START Available data

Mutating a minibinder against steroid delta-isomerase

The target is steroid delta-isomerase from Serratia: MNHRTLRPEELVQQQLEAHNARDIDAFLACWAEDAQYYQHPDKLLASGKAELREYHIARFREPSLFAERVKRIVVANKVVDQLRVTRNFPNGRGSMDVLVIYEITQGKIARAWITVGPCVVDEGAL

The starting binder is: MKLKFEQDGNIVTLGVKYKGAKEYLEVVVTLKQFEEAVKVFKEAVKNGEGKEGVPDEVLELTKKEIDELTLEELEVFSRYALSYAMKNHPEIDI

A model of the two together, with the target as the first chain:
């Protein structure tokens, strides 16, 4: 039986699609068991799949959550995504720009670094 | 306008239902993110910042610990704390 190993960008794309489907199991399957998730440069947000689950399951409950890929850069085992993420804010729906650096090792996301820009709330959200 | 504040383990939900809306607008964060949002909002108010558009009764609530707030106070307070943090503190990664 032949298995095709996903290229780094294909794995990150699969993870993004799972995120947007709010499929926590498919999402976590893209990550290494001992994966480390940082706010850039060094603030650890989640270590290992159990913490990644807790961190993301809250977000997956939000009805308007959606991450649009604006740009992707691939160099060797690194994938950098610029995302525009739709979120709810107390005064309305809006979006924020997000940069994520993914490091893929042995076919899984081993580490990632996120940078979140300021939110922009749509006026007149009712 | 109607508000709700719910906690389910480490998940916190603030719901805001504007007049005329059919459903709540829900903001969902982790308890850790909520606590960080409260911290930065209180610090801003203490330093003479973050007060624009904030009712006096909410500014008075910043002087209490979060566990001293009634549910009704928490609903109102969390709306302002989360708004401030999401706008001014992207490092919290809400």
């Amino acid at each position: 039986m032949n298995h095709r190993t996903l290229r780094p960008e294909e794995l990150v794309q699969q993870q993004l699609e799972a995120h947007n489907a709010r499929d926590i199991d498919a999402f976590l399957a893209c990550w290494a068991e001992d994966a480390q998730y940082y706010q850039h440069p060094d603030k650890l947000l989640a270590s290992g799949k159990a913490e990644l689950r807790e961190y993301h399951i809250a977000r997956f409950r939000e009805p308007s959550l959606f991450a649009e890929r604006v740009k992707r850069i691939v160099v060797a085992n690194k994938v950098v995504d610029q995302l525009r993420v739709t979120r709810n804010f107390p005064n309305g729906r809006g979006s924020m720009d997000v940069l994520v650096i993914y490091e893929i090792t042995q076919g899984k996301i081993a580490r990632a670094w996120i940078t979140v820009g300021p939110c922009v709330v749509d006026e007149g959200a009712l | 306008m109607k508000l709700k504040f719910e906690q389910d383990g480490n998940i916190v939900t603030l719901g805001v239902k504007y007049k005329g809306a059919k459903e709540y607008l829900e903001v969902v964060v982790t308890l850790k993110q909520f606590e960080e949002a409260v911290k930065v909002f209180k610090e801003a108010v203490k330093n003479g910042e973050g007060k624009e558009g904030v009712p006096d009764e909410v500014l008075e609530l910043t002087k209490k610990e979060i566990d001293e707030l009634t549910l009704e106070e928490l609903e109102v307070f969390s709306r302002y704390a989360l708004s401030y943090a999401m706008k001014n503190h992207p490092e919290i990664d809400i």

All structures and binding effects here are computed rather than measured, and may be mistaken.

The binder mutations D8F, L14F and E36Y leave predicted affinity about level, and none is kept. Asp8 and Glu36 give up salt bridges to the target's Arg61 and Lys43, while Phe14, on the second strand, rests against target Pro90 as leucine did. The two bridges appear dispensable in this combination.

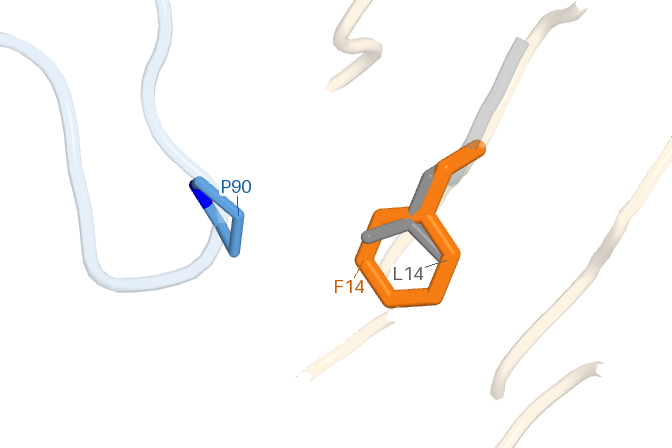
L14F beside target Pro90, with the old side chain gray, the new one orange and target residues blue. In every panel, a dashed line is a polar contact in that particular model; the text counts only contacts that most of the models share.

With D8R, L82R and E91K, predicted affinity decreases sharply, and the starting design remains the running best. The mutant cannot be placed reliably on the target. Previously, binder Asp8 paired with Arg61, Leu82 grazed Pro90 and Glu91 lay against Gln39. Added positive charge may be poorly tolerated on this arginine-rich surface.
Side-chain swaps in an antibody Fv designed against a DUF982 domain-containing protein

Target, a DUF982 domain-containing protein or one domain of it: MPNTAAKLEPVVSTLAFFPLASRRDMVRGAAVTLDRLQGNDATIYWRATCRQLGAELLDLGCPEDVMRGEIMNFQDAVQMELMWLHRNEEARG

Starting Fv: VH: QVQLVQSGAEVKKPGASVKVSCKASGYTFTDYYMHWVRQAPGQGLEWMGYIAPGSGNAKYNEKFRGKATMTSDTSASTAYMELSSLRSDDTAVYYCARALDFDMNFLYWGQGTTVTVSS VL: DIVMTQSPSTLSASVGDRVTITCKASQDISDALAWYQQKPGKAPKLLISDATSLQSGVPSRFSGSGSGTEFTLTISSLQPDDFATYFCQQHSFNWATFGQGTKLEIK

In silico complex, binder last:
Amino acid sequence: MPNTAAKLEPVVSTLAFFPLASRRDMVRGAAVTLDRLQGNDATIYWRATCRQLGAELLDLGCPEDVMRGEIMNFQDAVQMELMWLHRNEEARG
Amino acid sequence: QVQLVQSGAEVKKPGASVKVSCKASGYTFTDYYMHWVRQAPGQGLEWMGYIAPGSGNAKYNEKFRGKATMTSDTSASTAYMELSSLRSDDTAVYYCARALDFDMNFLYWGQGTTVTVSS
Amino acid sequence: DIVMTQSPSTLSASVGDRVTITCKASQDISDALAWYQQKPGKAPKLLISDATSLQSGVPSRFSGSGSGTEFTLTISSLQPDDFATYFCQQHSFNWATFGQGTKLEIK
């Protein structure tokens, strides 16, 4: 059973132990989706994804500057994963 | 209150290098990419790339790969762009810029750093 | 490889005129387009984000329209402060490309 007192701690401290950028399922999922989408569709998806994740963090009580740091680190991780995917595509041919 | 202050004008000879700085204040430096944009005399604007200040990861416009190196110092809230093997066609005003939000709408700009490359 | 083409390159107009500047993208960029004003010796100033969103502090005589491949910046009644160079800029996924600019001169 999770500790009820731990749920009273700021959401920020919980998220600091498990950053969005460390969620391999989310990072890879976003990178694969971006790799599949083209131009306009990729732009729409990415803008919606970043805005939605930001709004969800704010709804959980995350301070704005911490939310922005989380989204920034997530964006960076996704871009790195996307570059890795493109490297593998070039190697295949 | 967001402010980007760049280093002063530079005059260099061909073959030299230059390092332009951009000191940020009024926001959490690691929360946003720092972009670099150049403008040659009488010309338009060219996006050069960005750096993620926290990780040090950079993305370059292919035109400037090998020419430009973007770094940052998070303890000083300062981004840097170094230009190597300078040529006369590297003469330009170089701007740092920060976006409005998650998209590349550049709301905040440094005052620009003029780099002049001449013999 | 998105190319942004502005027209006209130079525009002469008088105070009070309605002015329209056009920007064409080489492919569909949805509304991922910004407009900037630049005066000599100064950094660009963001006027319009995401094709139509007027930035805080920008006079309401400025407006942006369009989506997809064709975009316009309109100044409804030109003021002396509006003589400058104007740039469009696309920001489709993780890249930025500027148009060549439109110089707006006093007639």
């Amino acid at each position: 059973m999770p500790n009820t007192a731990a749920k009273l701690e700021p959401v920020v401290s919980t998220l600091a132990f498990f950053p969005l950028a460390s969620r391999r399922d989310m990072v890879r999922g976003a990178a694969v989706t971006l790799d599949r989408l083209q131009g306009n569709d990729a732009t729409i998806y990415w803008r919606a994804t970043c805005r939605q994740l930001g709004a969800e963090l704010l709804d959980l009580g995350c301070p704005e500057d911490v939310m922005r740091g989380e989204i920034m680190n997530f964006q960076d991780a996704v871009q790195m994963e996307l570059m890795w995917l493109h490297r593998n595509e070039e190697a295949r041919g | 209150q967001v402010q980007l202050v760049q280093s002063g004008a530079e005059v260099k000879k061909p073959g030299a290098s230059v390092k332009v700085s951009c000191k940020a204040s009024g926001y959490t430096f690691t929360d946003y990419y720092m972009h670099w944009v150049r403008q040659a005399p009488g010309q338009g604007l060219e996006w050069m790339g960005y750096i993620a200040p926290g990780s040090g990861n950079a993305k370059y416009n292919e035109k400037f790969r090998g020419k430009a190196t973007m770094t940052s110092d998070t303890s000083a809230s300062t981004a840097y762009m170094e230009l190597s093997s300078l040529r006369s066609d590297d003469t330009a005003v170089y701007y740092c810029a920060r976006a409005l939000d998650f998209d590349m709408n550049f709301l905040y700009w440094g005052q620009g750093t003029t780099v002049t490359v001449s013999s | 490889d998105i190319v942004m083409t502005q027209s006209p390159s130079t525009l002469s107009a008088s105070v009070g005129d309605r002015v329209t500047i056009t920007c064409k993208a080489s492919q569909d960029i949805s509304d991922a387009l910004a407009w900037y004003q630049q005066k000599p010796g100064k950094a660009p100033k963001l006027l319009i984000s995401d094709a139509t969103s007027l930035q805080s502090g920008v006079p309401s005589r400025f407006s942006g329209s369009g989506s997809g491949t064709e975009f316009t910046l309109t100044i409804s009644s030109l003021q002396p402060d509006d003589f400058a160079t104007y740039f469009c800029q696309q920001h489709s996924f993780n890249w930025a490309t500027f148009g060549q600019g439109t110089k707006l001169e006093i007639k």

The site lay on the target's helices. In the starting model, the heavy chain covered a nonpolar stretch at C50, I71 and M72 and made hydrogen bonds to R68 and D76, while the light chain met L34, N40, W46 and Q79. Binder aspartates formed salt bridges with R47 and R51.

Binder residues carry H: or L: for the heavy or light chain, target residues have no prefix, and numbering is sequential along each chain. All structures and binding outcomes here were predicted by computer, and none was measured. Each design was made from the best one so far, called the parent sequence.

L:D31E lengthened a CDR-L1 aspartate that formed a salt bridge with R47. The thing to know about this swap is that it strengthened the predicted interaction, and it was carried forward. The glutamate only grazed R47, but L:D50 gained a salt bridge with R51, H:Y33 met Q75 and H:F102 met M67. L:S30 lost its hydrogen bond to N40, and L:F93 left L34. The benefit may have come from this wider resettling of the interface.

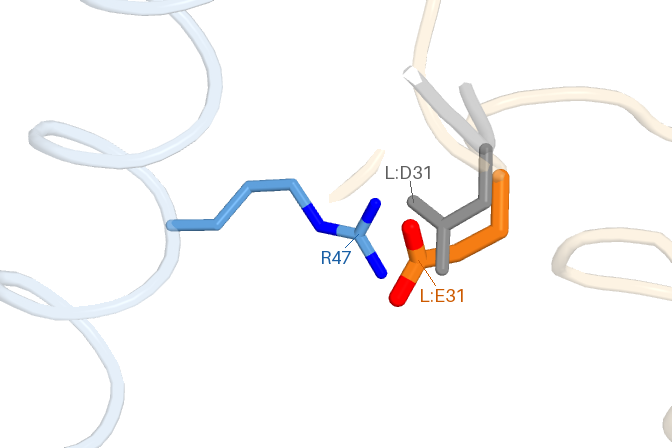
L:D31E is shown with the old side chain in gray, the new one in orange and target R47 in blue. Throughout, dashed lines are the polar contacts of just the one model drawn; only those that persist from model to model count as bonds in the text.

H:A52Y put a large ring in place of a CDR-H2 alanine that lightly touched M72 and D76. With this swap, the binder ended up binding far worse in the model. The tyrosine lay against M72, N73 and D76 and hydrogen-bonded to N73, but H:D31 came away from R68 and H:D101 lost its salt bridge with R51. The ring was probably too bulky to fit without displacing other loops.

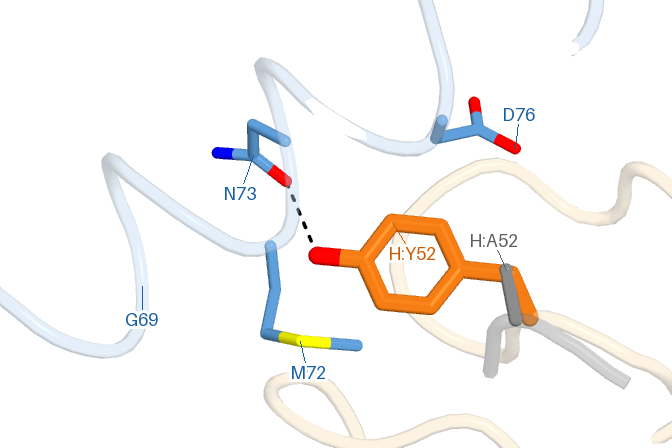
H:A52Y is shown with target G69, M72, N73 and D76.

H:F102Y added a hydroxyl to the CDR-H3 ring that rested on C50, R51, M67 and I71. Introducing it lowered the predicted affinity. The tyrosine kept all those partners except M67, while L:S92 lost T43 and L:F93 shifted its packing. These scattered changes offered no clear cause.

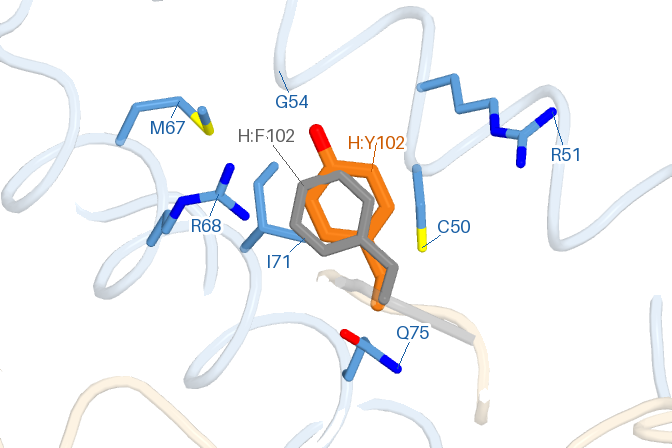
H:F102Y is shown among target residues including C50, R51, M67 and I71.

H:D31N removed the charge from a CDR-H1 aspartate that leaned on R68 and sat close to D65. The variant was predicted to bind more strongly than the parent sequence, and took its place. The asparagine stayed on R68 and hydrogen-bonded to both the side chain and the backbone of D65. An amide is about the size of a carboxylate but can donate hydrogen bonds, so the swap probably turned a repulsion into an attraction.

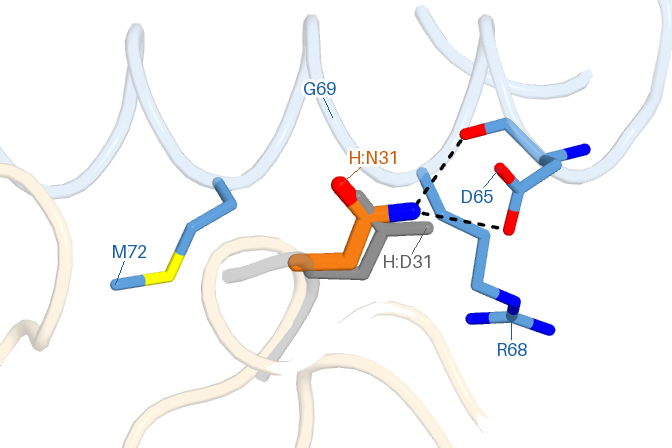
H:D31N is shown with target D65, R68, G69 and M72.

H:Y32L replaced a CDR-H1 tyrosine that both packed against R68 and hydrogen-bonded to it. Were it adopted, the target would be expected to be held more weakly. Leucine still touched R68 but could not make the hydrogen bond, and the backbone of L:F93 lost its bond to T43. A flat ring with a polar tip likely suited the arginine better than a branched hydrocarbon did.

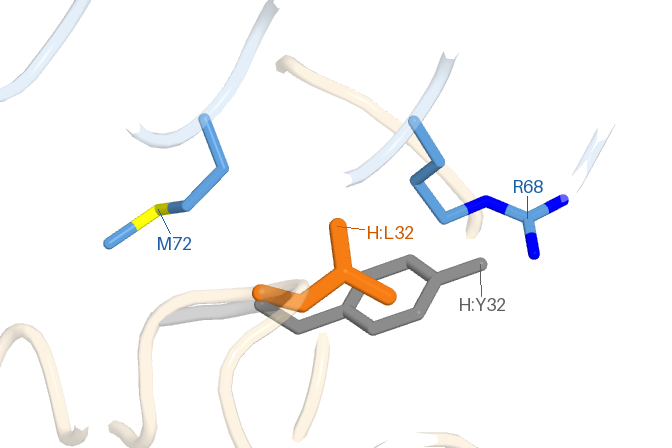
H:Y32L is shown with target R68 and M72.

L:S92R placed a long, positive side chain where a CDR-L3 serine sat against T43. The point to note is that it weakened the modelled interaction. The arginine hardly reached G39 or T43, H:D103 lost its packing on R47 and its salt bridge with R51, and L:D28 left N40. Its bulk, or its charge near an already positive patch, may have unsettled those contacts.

END Available data

#### Aim of the task:
The expected output is the lines above from the one containing "H:F102Y added a" to the one containing "H:Y32L is shown with target R68 and M72.", both ends included, reproduced exactly with every picture left out.

#### Task solution:
H:F102Y added a hydroxyl to the CDR-H3 ring that rested on C50, R51, M67 and I71. Introducing it lowered the predicted affinity. The tyrosine kept all those partners except M67, while L:S92 lost T43 and L:F93 shifted its packing. These scattered changes offered no clear cause.

H:F102Y is shown among target residues including C50, R51, M67 and I71.

H:D31N removed the charge from a CDR-H1 aspartate that leaned on R68 and sat close to D65. The variant was predicted to bind more strongly than the parent sequence, and took its place. The asparagine stayed on R68 and hydrogen-bonded to both the side chain and the backbone of D65. An amide is about the size of a carboxylate but can donate hydrogen bonds, so the swap probably turned a repulsion into an attraction.

H:D31N is shown with target D65, R68, G69 and M72.

H:Y32L replaced a CDR-H1 tyrosine that both packed against R68 and hydrogen-bonded to it. Were it adopted, the target would be expected to be held more weakly. Leucine still touched R68 but could not make the hydrogen bond, and the backbone of L:F93 lost its bond to T43. A flat ring with a polar tip likely suited the arginine better than a branched hydrocarbon did.

H:Y32L is shown with target R68 and M72.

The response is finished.